- **THE PROBLEM**
Each line from the one with "Y77K overlaid on" to the final line of the data must be reproduced exactly, and no other line may appear.

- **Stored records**
┄┄┄┄┄┄

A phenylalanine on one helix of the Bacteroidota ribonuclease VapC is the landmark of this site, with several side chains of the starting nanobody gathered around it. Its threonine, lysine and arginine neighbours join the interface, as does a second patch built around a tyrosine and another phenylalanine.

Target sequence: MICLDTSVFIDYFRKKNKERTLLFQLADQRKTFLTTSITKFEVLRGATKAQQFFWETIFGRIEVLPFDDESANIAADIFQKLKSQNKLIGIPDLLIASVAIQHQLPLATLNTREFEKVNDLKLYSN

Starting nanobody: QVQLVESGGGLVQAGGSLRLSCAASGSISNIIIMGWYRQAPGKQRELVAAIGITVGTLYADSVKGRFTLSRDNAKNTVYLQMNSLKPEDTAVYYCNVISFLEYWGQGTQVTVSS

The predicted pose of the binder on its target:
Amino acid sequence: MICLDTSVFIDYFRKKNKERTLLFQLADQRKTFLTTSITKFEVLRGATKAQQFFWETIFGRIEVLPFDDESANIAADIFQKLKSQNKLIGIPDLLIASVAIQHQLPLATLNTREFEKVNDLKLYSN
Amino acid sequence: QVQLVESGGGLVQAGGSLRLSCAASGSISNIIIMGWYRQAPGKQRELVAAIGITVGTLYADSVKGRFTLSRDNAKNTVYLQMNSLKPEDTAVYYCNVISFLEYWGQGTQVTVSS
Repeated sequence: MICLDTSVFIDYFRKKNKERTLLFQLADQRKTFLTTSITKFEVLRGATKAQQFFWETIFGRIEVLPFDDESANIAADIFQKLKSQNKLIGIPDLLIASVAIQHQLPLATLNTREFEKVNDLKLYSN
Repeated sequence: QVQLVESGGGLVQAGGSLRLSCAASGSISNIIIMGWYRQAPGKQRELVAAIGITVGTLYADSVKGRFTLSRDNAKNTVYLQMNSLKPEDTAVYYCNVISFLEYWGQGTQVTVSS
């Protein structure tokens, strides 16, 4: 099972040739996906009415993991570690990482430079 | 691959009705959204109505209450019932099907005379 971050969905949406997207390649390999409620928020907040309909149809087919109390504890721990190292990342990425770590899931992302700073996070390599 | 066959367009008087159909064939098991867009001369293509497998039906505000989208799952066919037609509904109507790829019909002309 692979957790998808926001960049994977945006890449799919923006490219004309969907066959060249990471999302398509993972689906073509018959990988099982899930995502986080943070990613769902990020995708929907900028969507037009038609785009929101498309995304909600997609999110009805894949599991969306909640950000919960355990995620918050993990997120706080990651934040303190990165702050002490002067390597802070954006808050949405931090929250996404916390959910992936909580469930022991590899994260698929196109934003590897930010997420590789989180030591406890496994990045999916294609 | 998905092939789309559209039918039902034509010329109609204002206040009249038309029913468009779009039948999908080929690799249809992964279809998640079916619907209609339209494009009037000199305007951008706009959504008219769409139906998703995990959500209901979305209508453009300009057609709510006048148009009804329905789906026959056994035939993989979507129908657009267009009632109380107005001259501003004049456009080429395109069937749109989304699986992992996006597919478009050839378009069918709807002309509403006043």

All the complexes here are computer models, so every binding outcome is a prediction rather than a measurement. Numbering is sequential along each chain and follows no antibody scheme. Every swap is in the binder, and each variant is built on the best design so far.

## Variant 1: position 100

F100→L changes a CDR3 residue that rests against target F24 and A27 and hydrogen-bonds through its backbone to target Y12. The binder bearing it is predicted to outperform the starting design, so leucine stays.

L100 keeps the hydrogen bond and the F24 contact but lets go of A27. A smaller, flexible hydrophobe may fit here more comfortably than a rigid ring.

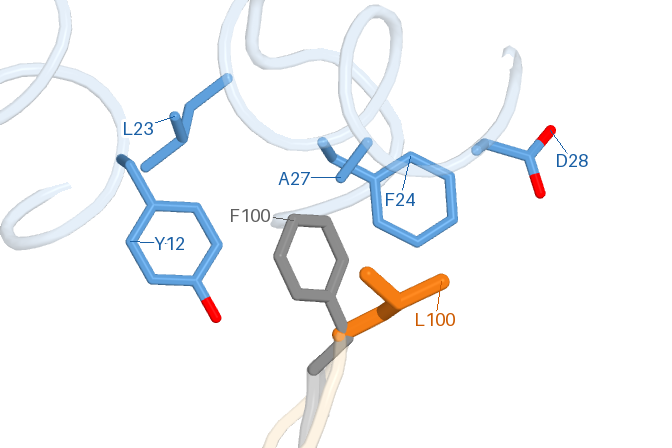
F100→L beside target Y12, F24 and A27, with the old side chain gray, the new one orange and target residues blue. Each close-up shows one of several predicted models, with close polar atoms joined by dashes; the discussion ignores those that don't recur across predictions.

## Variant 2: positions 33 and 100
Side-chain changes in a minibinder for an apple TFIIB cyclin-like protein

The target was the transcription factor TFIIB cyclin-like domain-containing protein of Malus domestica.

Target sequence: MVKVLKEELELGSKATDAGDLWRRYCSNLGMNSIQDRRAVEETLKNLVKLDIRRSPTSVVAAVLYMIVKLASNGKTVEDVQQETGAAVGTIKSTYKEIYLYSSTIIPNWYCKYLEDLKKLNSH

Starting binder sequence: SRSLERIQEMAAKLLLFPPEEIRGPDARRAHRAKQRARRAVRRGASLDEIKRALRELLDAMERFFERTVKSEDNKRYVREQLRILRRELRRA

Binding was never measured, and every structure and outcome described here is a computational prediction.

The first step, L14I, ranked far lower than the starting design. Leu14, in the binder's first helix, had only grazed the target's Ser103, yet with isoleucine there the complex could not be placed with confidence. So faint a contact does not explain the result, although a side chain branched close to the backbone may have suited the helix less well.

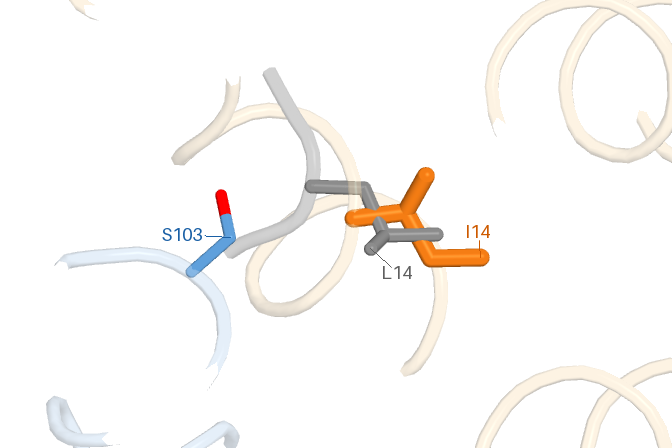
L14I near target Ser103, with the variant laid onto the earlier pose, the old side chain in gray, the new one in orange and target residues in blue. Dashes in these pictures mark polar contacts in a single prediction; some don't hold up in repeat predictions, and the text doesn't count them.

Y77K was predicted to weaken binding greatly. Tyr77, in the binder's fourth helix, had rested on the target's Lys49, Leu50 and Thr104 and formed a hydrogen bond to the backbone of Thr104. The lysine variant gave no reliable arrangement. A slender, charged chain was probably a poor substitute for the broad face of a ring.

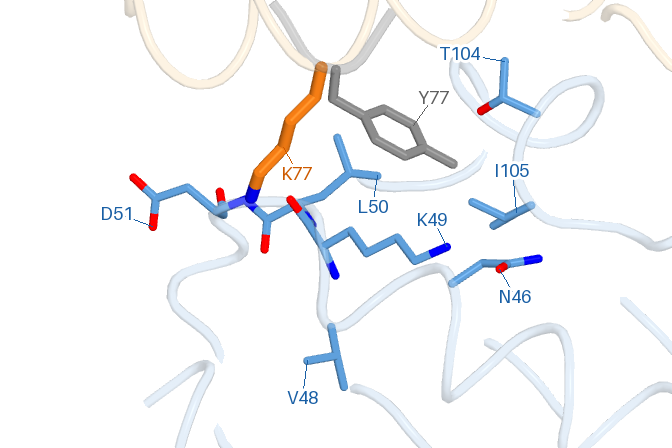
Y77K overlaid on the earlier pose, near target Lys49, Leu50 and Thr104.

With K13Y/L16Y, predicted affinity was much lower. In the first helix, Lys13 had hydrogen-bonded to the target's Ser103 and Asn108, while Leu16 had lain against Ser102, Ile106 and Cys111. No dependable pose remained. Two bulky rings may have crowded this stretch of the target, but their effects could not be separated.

┄┄┄┄┄┄

- **RESPONSE BELOW**
Y77K overlaid on the earlier pose, near target Lys49, Leu50 and Thr104.

With K13Y/L16Y, predicted affinity was much lower. In the first helix, Lys13 had hydrogen-bonded to the target's Ser103 and Asn108, while Leu16 had lain against Ser102, Ile106 and Cys111. No dependable pose remained. Two bulky rings may have crowded this stretch of the target, but their effects could not be separated.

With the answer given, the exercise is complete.